(AIM OF THE TASK)
Report back every line below that carries the word "hurt".

Dataset excerpts

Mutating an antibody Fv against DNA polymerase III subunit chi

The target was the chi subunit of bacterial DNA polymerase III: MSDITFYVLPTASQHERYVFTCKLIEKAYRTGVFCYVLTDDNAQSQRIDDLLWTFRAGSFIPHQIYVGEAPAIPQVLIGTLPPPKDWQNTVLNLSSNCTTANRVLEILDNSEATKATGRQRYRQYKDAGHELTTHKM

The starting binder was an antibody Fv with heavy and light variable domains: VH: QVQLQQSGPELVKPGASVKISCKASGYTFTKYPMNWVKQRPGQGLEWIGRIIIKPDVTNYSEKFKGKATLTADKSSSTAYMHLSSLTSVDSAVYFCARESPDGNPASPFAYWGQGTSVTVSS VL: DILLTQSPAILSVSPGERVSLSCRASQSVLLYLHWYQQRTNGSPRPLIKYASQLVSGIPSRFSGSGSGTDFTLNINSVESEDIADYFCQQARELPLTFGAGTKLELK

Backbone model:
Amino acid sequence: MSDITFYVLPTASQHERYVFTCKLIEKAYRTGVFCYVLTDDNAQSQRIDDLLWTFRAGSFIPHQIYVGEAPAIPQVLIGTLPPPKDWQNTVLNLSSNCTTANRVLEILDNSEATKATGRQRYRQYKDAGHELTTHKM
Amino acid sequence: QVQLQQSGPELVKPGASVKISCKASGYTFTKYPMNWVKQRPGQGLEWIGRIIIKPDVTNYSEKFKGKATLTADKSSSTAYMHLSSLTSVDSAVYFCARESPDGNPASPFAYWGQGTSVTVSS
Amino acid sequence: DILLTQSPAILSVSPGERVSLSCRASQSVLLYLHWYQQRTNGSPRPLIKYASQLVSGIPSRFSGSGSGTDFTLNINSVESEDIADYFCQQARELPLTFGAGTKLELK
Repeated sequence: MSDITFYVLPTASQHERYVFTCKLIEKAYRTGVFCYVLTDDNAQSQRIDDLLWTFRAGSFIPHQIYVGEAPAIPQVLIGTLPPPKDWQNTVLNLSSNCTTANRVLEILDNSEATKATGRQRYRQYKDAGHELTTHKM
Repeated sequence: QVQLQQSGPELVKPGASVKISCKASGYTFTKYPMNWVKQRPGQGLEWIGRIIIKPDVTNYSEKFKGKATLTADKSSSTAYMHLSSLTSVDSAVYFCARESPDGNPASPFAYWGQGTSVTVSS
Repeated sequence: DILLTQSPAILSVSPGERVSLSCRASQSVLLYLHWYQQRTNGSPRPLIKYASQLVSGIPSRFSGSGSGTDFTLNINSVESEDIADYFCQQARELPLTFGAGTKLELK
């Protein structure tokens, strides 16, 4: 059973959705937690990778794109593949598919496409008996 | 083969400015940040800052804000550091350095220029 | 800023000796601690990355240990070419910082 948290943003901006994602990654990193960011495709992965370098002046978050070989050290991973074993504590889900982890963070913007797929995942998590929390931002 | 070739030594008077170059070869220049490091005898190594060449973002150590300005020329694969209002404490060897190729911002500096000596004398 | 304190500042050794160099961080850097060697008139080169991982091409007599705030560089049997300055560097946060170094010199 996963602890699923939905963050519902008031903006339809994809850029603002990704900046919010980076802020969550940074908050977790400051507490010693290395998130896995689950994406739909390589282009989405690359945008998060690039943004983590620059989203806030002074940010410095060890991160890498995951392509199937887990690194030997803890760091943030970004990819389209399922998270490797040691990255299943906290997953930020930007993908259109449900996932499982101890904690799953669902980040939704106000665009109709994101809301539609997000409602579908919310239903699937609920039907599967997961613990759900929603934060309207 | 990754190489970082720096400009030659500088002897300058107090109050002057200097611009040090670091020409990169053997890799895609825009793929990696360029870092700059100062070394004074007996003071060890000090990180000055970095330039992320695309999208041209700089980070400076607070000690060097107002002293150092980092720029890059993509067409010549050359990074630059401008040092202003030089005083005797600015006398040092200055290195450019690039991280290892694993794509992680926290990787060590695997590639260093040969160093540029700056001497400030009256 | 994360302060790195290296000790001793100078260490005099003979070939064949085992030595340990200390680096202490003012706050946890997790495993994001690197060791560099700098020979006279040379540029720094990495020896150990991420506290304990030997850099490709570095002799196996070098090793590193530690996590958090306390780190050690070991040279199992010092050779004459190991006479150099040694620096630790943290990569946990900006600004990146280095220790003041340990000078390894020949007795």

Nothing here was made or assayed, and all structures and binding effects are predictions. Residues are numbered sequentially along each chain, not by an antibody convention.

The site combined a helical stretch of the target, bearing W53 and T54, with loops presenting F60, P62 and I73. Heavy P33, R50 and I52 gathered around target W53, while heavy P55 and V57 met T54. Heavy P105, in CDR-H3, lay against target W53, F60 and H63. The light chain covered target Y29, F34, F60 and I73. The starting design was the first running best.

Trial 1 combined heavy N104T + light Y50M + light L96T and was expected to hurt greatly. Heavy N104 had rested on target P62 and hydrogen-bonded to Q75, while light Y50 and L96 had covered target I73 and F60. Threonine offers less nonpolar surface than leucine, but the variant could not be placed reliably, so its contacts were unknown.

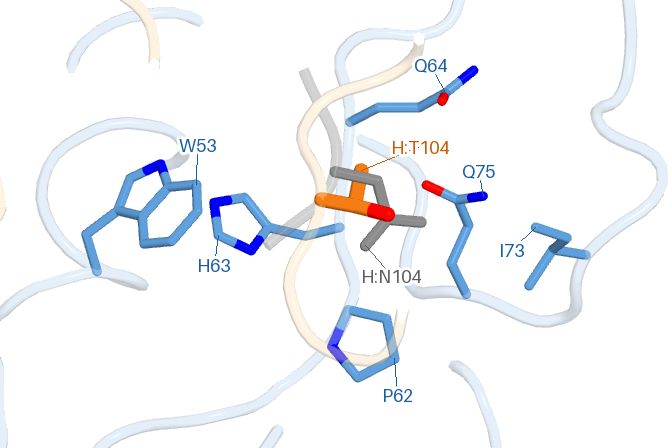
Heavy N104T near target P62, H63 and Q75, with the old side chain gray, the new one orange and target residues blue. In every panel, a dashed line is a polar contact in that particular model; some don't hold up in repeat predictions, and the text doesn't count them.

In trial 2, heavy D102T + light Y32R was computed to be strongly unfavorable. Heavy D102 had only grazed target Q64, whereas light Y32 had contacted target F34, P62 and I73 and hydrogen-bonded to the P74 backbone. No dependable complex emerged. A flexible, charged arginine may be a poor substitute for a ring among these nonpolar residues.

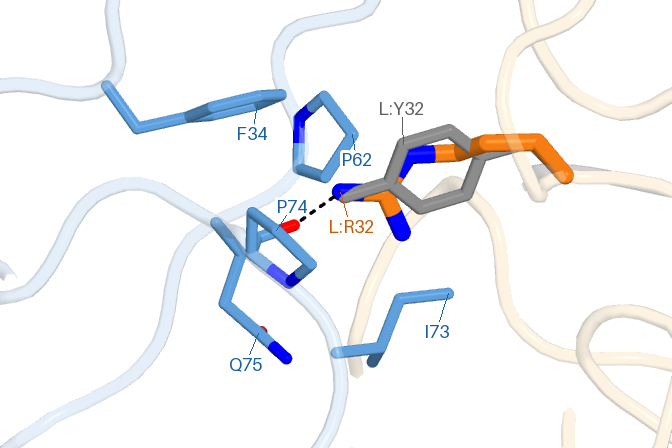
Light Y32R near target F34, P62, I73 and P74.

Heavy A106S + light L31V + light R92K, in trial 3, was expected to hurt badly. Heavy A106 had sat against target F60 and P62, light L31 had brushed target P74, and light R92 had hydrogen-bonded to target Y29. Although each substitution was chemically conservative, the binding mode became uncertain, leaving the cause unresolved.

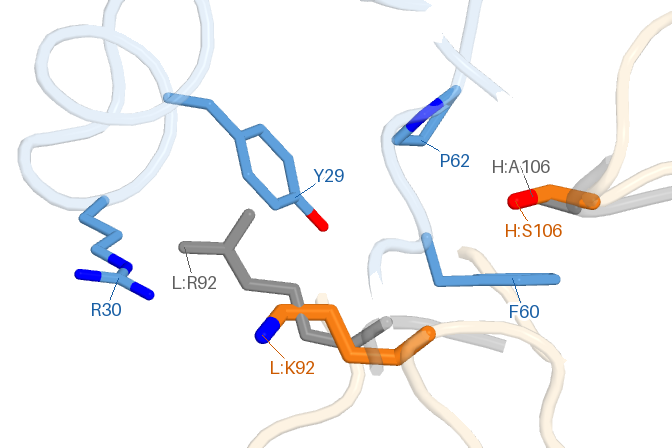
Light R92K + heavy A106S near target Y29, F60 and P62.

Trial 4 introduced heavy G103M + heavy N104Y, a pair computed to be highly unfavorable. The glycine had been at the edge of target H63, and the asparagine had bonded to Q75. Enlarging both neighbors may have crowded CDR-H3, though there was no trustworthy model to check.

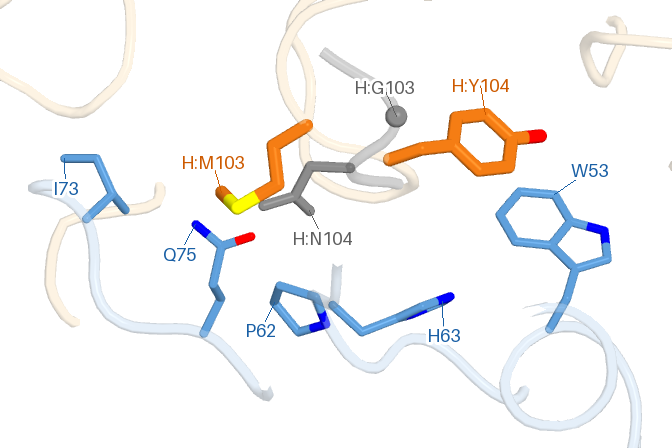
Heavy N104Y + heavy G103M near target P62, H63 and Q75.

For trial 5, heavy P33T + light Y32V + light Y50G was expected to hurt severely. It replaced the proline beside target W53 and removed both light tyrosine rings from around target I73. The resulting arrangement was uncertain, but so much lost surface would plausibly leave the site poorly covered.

(RESULT OF THE TASK)
Trial 1 combined heavy N104T + light Y50M + light L96T and was expected to hurt greatly. Heavy N104 had rested on target P62 and hydrogen-bonded to Q75, while light Y50 and L96 had covered target I73 and F60. Threonine offers less nonpolar surface than leucine, but the variant could not be placed reliably, so its contacts were unknown.
Heavy A106S + light L31V + light R92K, in trial 3, was expected to hurt badly. Heavy A106 had sat against target F60 and P62, light L31 had brushed target P74, and light R92 had hydrogen-bonded to target Y29. Although each substitution was chemically conservative, the binding mode became uncertain, leaving the cause unresolved.
For trial 5, heavy P33T + light Y32V + light Y50G was expected to hurt severely. It replaced the proline beside target W53 and removed both light tyrosine rings from around target I73. The resulting arrangement was uncertain, but so much lost surface would plausibly leave the site poorly covered.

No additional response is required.